Crock had moved his things into the smallest bedroom, the one directly behind the kitchen — figured Jack for the big bedroom that opened off the parlor. He was, after all, the main attraction here so his should be the most spacious digs. Daniel could have his pick of the upstairs bedrooms.

The women — Theresa Washington, Andi Burke and Becca — had arranged to stay at Ariel Murphy’s house. Her father was a long-haul trucker who wouldn’t be back home for a week. Linc had told Crock when they’d had a beer together his first day in town that Rita Murphy, Ariel’s mother, was as excited as all the rest of them. Truth was, she probably ached to spend time with people who understood what’d happened last fall that had turned her eight-year-old daughter into a monster and shoved Rita so far down into a whisky bottle it’d taken six weeks in rehab to get her back on the wagon.

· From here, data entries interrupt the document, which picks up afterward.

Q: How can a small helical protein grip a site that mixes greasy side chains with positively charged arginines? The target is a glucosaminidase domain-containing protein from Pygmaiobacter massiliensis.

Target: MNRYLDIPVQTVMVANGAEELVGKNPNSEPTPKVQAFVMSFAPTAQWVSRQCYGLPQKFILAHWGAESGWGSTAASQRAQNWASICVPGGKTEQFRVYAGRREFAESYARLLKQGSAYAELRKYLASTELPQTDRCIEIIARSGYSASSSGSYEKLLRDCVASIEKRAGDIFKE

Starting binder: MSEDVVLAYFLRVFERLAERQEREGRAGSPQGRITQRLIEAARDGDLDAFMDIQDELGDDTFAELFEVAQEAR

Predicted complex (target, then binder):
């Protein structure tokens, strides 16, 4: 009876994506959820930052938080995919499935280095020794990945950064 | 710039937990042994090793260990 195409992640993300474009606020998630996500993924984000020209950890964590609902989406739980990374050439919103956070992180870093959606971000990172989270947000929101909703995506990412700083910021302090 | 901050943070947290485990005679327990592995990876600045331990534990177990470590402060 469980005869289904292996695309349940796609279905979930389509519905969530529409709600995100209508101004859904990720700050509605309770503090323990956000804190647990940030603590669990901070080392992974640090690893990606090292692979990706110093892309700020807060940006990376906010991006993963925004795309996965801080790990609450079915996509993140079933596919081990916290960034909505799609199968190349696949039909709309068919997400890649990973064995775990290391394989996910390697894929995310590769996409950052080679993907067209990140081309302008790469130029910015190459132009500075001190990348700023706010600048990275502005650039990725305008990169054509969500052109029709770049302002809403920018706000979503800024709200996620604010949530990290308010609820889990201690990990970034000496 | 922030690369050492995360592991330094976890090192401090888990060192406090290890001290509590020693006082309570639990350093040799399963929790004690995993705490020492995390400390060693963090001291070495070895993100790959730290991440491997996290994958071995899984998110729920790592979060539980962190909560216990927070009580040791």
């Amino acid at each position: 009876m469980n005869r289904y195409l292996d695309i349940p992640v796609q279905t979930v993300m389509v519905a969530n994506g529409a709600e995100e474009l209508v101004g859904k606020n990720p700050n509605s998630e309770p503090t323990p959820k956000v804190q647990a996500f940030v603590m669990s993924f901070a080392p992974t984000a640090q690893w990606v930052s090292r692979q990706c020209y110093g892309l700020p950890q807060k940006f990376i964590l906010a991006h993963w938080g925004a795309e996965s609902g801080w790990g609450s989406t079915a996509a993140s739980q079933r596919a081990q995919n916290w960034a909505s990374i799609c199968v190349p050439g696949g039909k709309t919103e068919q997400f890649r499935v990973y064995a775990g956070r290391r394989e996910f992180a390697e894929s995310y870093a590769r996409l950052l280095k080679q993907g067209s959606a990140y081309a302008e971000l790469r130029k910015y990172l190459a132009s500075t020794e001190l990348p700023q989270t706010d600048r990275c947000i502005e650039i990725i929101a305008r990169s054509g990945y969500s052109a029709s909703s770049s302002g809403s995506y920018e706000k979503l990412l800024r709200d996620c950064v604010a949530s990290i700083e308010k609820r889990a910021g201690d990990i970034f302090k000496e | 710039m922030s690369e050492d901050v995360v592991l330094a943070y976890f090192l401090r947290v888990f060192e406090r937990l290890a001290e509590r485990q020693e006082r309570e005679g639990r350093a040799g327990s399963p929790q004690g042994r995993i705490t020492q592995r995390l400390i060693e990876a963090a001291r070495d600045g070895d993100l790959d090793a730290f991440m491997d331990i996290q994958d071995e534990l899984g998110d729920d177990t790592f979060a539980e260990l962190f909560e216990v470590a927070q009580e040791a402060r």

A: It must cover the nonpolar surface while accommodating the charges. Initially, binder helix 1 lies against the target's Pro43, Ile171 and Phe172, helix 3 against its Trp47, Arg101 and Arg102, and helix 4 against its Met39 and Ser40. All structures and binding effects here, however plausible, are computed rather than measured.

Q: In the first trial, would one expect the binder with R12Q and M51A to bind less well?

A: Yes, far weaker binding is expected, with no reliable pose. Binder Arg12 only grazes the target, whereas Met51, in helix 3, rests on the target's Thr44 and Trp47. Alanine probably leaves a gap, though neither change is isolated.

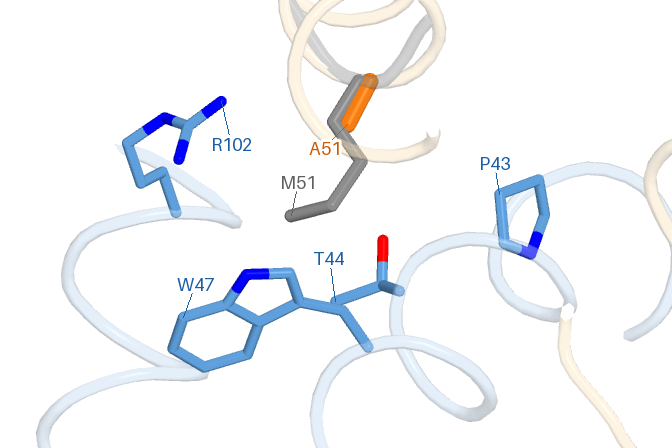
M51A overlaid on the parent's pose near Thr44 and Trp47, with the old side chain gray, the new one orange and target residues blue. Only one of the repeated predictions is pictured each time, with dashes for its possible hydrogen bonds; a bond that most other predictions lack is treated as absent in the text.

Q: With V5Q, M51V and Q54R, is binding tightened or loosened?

The others wouldn’t start arriving until late tomorrow afternoon.

Crock closed his eyes and conjured up his fantasy, which technically wasn’t a fantasy because all the elements of it were reality. He really was eligible for early retirement. He really did have sufficient resources at his disposal to pull it off. And the one-eyed man named Ike who owned the run-down bait and tackle shop at the top of the hill really would sell the place for a song and let you sing it yourself. Crock’d agreed to watch the store while Ike was out of town today and it didn’t take as much imagination as you might think to consider the place his own.

He could almost see the new sign hanging over the door: Crock of Shad — shad being a bait fish nobody in Central Kentucky had ever heard of but he liked the alliteration and the play on words. He’d run the business just like Ike did — rural Kentucky style. When he wasn’t there, when he went fishing as he had done today, he’d leave the front door of the bait shop open and a cigar box on the counter with twenty bucks in ones and a handful of coins in it. And a note pad beside the box instructing patrons to “Pay for what you got and make change or leave an IOU.”

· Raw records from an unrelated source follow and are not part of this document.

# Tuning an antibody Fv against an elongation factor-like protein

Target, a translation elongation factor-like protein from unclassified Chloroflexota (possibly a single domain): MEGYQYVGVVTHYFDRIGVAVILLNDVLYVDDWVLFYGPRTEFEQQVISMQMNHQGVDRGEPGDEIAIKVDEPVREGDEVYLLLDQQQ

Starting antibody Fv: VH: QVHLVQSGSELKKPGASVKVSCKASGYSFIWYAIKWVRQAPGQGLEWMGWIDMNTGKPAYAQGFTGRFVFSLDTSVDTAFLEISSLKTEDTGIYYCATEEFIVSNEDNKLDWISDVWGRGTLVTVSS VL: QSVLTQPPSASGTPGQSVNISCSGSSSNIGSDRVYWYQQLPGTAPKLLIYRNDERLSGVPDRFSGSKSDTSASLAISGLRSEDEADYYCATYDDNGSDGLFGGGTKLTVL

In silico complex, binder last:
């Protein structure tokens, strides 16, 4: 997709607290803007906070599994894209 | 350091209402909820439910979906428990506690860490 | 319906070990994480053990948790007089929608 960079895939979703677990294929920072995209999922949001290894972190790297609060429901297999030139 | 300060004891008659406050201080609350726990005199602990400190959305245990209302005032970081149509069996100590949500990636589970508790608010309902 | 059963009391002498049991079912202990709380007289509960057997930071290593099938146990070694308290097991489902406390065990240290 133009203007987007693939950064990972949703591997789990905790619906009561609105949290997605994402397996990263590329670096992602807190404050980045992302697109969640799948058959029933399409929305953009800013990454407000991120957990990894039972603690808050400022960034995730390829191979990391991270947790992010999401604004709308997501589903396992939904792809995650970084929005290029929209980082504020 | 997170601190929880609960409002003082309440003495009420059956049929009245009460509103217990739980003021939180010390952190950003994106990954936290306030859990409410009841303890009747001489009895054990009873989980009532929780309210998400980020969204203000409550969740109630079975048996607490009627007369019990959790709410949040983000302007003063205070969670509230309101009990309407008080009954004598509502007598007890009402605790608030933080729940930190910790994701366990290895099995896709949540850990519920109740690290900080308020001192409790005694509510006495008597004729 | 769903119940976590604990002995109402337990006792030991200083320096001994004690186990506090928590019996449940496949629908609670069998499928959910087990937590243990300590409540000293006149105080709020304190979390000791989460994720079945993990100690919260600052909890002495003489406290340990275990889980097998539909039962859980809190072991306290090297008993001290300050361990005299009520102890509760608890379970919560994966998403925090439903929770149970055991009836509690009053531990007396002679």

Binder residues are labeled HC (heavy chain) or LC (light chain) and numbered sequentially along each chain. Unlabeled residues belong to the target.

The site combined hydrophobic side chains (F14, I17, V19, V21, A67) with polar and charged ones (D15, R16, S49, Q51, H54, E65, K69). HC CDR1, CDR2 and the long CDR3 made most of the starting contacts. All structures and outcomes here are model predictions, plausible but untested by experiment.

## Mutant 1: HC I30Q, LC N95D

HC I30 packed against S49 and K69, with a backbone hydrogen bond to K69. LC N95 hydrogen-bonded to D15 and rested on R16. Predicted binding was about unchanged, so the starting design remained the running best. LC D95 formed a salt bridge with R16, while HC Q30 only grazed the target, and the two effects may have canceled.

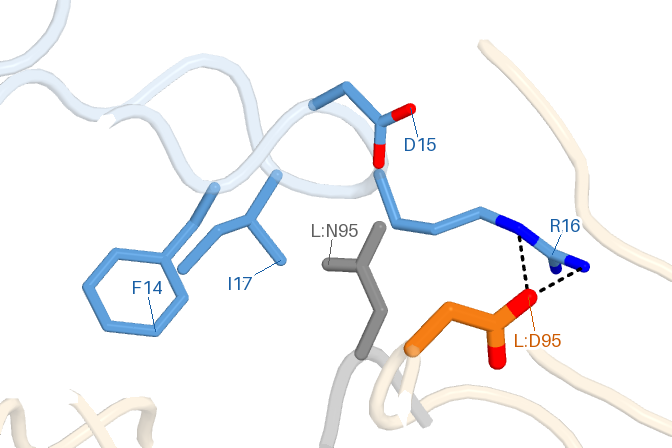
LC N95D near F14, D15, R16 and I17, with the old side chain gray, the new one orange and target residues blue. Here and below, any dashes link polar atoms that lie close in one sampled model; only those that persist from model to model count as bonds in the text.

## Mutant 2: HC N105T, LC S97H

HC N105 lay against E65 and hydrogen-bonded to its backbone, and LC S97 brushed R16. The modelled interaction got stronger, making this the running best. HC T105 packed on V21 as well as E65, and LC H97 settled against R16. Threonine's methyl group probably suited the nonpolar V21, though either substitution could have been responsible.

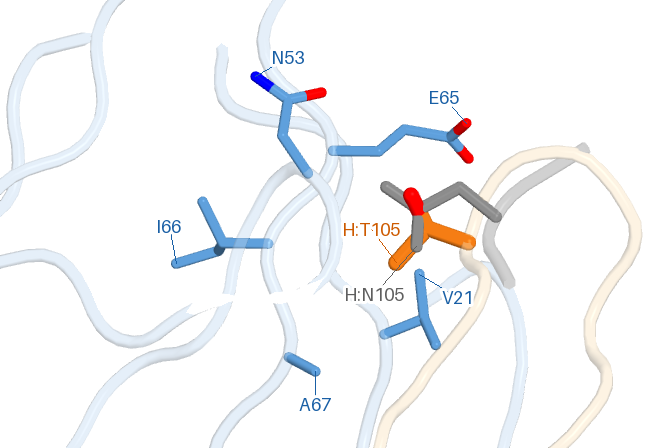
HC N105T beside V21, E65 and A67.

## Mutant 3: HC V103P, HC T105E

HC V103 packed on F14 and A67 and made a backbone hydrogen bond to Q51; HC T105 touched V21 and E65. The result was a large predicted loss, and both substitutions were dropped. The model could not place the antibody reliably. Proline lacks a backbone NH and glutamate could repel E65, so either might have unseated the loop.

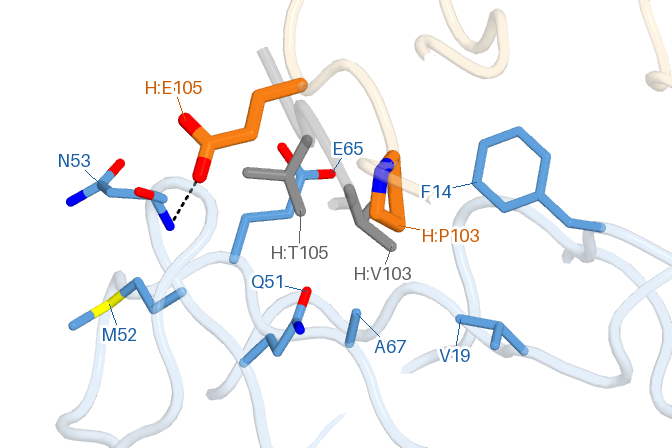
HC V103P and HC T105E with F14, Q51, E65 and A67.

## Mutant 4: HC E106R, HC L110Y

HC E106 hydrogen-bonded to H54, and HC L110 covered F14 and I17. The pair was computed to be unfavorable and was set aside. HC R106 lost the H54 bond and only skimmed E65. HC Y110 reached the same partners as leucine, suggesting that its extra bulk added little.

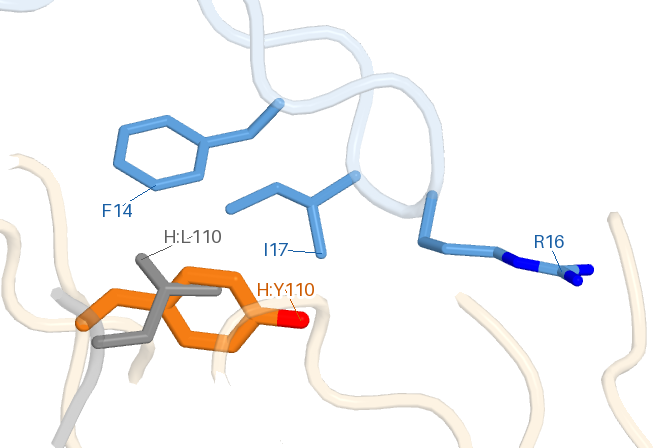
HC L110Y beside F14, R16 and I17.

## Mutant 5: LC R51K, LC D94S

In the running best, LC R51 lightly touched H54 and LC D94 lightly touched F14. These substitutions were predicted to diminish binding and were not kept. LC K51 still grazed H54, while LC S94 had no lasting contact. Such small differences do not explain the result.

It was possible for Crock to hear the ring of the bell on the front door of the shop from right here by the river. He shouldn’t have been able to hear it, of course. The oak tree on the bank of the Three Forks River was at least seventy-five yards from the shop and it was a small bell. Nobody could hear a bell ring at that distance — except Crock. And he wouldn’t have been able to hear it without the assistance of Sonny and Cher. That’s what he’d named the hearing aids that translated the garbled noise produced by his strange hearing loss into recognizable sounds and the staccato, missing-key-sounds of speech into words.

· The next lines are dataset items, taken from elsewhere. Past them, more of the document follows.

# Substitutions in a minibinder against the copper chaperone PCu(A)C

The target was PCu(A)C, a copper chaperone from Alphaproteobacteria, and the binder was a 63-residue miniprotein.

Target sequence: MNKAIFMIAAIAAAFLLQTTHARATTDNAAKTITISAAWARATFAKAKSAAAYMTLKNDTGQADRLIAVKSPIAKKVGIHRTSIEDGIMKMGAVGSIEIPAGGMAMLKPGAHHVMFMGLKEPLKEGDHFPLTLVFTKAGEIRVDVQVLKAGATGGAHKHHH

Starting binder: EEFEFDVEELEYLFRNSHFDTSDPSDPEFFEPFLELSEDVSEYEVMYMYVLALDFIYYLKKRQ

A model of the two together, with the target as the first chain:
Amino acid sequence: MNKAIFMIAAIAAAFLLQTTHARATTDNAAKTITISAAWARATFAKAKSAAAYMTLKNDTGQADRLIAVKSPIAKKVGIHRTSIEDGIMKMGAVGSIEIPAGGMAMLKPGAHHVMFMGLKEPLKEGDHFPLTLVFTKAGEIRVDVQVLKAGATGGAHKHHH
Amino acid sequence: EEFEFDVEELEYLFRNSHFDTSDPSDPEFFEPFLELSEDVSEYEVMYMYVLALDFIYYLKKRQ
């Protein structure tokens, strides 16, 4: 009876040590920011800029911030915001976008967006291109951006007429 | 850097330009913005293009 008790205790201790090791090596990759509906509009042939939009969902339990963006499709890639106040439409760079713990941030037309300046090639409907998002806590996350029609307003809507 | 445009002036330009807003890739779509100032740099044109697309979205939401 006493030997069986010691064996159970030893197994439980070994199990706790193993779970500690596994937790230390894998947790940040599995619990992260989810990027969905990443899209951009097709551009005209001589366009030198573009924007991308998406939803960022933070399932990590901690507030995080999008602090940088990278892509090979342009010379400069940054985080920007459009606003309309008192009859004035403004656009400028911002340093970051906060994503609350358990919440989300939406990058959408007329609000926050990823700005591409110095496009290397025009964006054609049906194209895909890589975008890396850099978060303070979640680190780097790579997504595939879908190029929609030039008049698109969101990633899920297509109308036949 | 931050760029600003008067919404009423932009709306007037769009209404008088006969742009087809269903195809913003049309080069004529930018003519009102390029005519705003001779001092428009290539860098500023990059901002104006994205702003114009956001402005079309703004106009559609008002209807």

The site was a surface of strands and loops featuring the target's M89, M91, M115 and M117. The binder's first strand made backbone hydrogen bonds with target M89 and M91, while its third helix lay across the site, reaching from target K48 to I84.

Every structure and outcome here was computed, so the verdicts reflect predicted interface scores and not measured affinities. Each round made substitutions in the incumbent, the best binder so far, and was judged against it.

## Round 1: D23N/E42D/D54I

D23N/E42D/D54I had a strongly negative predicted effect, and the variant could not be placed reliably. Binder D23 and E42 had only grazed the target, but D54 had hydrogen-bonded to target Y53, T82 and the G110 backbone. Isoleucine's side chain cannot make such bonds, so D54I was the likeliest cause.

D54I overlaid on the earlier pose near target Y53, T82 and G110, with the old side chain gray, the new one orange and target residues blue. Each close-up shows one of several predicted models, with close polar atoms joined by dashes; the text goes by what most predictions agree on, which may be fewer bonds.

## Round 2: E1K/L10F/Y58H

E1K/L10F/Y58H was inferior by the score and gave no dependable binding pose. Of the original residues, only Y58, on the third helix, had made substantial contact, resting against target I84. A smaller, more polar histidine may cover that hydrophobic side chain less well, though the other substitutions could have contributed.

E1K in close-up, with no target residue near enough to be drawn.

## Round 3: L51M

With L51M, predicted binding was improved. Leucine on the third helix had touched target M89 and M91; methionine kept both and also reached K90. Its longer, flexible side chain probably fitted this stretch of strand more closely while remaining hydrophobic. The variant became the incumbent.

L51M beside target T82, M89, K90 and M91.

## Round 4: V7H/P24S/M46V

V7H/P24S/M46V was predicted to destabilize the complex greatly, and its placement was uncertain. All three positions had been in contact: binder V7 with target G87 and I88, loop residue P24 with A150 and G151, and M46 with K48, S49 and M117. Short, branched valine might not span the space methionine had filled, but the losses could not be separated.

And protected him from speech he couldn’t stand to hear.

He shook his head. No. Wouldn’t go there. Absolutely would not go there.

A dead fish floating down stream bumped into the cork that hadn’t bobbed once since Crock sat down. Looked like somebody’s started cleaning it — a smallmouth bass, probably— and then threw it back in. Croc jiggled his line up and down.

“Here, fishy, fishy, fishy. Come to papa. I already invited Linc and Jenny over for supper and you wouldn’t want me to serve them Charlie the Tuna, now would you?”

Crock fancied himself something of a chef, if he did say so himself, and he’d bought two bags full of groceries when he was in Bradford’s Ridge on Monday so he could make his special Cajun rice dish along with a couple of other mouth-watering original concoctions. He wished Jack could have taken off early. Then Crock and Linc could have given him a real sendoff. Not that Daniel Burke — Reverend Daniel Burke — was a wet blanket or anything like that. Still, three off-duty law enforcement officers would bring their own special spin to the celebration. But Jack wouldn’t have had his head in the game if he had come down early. Who could blame him? He was about to make his own fantasy come true.

Crock smiled at the thought. Jack Carpenter was about to make Becca Hawkins his bride. About dad-gum time!

The cork lay still in the slow-moving current as another half-cleaned fish, a yellow sunfish, floated by.